What is required -> Track down each line below containing the string "Interviewer" and copy it.

----- Given records -----

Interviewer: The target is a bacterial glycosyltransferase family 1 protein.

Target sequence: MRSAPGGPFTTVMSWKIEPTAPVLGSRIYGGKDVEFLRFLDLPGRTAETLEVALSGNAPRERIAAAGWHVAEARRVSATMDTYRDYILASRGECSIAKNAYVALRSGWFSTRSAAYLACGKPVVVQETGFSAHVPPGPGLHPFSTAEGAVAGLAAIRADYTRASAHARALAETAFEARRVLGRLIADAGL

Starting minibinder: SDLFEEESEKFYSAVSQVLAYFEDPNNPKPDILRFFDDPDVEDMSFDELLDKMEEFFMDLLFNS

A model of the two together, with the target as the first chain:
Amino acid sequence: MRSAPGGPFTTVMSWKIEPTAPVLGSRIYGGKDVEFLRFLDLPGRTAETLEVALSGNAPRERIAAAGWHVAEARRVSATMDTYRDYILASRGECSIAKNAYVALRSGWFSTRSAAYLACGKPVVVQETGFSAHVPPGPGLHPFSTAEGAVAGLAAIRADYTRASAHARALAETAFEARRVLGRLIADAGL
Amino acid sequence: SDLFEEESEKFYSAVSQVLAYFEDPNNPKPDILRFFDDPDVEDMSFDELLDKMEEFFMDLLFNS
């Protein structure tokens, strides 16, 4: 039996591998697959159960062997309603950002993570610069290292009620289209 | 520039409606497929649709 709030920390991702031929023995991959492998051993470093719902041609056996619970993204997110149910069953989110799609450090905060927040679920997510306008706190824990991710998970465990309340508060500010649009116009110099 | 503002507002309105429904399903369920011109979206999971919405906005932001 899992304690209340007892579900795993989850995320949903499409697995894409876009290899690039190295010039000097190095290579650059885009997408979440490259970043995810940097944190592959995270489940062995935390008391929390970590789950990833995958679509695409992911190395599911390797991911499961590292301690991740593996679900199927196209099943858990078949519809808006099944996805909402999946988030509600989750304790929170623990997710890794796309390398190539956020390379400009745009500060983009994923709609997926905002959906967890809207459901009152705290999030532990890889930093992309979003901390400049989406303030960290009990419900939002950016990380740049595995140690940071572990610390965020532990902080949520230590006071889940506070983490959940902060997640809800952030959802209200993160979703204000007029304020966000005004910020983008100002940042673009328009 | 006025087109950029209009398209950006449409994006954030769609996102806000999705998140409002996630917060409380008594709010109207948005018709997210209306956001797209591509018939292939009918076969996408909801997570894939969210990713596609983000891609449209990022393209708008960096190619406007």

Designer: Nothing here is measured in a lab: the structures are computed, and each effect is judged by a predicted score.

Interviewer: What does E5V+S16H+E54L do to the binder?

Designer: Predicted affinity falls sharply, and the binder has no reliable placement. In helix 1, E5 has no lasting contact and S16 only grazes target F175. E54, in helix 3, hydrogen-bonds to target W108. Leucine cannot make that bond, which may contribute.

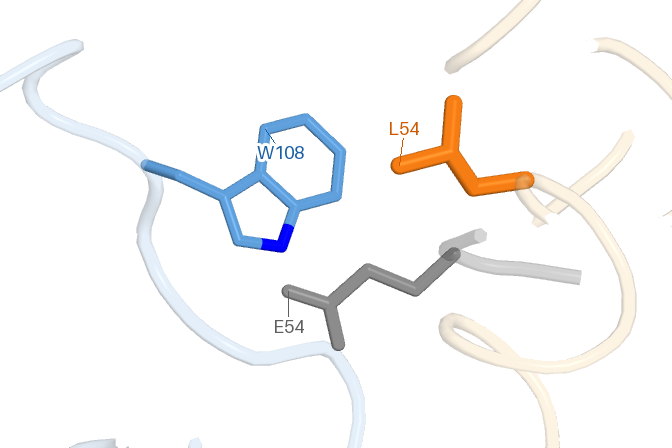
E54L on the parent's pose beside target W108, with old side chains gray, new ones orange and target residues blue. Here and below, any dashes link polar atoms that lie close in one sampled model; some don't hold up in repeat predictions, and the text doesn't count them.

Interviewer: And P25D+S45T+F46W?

-----

Solution to this task ->
Interviewer: The target is a bacterial glycosyltransferase family 1 protein.
Interviewer: What does E5V+S16H+E54L do to the binder?
Interviewer: And P25D+S45T+F46W?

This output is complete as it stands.